In a statement on Sunday night, Coach Pinkel confirmed the team’s support for the boycott that had been presumed from the photo tweeted out earlier in the day, saying that his focus, along with that of his players and staff, is to work with the Mizzou community and try to address the issues currently plaguing them. In an era where it is so commonplace to see coaches at both the college and professional levels placing on-the-field production above all else, it is heartening to see a coach willing to stand behind his players, even if it could mean the loss of the football season and even the loss of his job. Likewise, the 32 black football players who have taken the initiative in organizing this boycott—along with the rest of their teammates who have decided to stand behind them—have shown the vibrancy of their true colors in risking their scholarships and, for some, their chance at playing in the NFL to combat the institutionalized racism that has infected the University of Missouri campus.

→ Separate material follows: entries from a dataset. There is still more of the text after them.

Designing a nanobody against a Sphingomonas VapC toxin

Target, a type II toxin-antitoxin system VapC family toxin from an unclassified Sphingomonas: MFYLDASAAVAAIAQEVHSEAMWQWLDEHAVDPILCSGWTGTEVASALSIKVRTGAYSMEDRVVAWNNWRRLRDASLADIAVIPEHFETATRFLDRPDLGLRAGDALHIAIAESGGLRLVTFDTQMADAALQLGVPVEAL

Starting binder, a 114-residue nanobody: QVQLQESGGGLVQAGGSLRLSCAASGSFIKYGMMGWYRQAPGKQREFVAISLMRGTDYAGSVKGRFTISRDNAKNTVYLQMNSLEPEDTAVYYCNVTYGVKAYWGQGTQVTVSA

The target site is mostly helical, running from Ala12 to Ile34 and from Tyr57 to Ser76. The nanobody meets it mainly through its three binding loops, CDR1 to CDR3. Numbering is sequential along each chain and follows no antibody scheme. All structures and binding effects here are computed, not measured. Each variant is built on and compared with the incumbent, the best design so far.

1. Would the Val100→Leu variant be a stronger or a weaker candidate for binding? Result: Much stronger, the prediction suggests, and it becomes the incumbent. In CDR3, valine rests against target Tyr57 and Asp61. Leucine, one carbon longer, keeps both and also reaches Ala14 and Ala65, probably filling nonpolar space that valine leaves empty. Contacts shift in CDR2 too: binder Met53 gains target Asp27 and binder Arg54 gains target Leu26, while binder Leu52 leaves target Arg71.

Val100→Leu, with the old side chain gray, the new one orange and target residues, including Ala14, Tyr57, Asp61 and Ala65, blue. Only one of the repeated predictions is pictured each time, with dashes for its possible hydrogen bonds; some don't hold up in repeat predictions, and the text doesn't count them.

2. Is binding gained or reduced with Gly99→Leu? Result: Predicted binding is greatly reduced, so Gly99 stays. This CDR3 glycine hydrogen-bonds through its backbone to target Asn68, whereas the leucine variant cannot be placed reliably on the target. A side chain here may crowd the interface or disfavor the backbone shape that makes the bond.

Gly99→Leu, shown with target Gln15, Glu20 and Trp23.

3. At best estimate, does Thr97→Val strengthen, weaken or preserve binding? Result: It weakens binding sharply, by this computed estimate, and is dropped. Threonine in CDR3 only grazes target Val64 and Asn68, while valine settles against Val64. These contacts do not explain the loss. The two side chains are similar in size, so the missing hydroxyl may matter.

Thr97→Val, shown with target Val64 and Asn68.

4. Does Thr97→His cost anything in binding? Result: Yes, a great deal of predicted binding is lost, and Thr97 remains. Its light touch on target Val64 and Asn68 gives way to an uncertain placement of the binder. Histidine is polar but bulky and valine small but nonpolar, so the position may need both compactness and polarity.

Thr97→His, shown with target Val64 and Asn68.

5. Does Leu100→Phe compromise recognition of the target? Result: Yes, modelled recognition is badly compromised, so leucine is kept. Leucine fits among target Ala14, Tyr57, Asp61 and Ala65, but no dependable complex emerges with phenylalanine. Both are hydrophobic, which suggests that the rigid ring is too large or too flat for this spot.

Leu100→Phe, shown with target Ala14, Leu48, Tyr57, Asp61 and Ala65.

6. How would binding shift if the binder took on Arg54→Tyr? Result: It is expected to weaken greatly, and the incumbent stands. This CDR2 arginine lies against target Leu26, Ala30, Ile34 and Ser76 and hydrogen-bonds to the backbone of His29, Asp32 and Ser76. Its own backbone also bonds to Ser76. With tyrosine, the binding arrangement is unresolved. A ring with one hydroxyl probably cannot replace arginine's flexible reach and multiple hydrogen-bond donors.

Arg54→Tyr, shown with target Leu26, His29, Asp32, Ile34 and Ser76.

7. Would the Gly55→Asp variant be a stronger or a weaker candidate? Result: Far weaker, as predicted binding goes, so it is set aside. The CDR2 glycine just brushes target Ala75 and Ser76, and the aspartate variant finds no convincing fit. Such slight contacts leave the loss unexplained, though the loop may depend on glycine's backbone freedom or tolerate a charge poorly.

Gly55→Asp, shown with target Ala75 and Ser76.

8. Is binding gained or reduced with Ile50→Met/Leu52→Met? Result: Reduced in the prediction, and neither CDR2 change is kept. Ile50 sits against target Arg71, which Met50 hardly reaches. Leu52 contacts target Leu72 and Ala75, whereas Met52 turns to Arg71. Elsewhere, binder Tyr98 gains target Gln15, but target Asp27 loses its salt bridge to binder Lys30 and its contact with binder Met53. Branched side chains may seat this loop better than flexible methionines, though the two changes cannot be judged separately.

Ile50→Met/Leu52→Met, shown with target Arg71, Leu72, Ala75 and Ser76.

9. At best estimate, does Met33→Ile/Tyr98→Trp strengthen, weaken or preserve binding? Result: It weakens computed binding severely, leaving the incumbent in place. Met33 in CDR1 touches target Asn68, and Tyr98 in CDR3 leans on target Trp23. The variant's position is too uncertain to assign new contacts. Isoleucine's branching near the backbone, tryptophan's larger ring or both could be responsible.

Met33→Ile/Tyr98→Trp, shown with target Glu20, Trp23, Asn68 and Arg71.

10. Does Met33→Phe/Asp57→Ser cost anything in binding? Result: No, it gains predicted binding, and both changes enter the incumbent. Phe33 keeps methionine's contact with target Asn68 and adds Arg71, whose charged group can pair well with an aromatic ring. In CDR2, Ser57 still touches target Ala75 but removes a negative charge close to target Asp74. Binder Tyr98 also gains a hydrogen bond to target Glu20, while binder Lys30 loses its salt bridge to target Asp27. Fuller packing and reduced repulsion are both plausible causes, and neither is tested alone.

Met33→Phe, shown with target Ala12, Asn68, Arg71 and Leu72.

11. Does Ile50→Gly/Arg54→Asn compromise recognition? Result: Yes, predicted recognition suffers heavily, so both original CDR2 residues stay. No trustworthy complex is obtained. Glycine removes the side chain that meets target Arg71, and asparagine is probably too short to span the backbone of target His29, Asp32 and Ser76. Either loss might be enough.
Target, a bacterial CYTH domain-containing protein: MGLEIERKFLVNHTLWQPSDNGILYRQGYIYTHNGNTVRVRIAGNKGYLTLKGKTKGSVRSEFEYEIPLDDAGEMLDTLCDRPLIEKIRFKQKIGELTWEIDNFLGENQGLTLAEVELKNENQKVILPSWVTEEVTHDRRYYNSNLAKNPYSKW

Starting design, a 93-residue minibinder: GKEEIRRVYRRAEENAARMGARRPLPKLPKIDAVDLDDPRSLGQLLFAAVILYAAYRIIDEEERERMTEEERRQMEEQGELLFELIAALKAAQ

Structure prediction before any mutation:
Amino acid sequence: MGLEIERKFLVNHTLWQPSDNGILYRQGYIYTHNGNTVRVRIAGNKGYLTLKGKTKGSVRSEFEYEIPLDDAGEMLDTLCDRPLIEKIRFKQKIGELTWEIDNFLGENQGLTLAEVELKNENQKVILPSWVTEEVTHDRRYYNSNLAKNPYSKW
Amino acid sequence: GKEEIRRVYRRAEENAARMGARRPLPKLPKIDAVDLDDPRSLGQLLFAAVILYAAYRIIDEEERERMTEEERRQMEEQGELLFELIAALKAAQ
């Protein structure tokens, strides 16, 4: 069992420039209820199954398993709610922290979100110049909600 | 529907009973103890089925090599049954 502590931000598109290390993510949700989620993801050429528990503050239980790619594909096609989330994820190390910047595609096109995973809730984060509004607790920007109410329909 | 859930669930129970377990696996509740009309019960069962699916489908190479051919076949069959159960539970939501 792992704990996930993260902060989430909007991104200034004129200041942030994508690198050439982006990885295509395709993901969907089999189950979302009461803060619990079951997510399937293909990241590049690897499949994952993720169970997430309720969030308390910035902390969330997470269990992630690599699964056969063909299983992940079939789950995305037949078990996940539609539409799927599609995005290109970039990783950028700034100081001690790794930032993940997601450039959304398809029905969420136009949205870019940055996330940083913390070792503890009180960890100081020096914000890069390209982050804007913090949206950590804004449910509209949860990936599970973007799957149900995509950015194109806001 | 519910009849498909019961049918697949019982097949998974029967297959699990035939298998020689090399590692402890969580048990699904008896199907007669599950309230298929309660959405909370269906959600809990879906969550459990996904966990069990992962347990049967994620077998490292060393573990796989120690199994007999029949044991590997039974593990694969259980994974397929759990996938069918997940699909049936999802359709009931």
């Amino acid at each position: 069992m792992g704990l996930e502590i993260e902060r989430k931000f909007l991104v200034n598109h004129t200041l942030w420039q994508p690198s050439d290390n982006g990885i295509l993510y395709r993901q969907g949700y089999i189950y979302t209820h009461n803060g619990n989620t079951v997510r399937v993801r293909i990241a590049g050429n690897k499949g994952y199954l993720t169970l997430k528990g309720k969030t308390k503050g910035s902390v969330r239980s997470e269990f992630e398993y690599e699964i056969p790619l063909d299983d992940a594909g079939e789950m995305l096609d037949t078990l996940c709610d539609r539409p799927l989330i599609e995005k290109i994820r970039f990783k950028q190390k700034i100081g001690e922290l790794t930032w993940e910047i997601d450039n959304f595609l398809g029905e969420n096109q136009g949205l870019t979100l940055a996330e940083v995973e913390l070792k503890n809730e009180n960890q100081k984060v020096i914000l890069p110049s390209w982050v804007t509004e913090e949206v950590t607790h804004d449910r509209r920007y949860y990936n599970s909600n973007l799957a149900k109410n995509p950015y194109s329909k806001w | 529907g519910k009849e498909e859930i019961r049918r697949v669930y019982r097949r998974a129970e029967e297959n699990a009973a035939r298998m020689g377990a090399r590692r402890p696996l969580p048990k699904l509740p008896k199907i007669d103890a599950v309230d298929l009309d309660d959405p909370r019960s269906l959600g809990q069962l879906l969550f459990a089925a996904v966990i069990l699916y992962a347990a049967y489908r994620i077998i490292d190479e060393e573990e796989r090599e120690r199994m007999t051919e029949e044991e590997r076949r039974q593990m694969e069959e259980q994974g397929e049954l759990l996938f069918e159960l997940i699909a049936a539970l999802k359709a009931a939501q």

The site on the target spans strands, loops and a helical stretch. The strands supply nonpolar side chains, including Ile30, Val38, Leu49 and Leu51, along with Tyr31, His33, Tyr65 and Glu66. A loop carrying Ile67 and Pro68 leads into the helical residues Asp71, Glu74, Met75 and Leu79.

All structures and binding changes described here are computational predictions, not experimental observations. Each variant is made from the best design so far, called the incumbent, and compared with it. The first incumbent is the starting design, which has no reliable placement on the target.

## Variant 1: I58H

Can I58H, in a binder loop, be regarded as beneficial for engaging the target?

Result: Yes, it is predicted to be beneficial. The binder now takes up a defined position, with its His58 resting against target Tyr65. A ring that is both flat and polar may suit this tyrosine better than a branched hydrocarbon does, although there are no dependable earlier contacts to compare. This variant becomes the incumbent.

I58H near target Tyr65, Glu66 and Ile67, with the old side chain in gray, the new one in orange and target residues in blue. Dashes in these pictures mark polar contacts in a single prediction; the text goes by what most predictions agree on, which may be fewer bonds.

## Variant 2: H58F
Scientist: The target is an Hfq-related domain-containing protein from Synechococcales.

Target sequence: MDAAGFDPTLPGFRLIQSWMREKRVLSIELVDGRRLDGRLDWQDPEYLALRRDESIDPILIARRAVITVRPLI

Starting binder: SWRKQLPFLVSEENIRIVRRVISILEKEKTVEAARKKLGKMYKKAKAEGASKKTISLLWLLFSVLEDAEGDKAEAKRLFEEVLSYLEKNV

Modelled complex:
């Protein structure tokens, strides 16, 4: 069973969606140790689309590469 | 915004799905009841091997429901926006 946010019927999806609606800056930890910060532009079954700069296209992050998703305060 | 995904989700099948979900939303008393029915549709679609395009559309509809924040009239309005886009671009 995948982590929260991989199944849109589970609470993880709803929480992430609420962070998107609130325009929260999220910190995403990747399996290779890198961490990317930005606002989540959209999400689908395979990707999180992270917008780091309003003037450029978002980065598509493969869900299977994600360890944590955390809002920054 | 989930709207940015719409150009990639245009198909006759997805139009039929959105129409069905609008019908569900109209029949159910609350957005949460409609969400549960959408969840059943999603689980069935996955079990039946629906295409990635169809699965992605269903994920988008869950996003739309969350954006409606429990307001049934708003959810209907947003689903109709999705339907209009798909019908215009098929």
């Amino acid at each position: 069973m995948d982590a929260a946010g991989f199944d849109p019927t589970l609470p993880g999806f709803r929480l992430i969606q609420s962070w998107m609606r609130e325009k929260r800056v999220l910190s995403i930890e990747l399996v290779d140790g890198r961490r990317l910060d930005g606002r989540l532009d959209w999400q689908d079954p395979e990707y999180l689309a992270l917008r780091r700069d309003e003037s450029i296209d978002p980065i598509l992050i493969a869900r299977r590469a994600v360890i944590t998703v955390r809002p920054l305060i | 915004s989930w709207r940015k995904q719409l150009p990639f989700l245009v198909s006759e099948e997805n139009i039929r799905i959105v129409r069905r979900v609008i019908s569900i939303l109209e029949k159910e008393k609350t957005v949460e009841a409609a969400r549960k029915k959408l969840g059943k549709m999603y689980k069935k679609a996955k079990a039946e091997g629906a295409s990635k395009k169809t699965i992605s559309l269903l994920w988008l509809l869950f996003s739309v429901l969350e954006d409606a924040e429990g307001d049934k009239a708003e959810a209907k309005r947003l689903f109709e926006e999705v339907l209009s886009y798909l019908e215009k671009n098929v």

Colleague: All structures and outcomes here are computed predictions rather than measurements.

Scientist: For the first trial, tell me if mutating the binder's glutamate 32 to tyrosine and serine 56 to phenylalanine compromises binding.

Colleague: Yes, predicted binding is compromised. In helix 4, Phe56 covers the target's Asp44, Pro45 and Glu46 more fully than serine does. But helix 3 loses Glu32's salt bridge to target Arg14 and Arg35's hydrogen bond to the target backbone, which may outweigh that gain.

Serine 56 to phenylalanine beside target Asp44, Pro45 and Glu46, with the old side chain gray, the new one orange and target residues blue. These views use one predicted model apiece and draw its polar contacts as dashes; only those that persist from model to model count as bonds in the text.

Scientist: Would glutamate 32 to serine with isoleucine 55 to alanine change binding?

The fact that these student athletes who have toiled for the bulk of their young lives to be able to don a helmet and pads and take the field on a handful of autumn Saturdays would feel they had no choice but to sacrifice their passion and potential career for the sake of their peers of color should tell us outsiders all we need to know about the toxicity of the climate at the University of Missouri. As Jonathan Butler wrote in his letter to his community before the start of his hunger strike, any community where people feel comfortable smearing shit in the shape of a swastika across dormitory halls is one that has been poisoned by racial hatred to the point that only a purging of those who have aided and abetted in its creation can bring about healing.
Many who oppose the actions of these student athletes will invoke the fallacious notion that politics and sport should be kept separate, failing to realize that their argument actually confirms the very necessity of the boycott being carried out by these student athletes. Without the actions of these football players, the unrest at the University of Missouri would have likely remained a regional issue—something that was rarely discussed outside of the confines of campus. However, in the wake this boycott, the story has become national news and the struggle for racial justice at Mizzou has become a topic of discussion in homes all across America. In a country where we have an entire TV network devoted to the athletic conference in which Missouri plays and none focused on race relations, making sport political is sometimes the only way to get folks to sit up and take notice.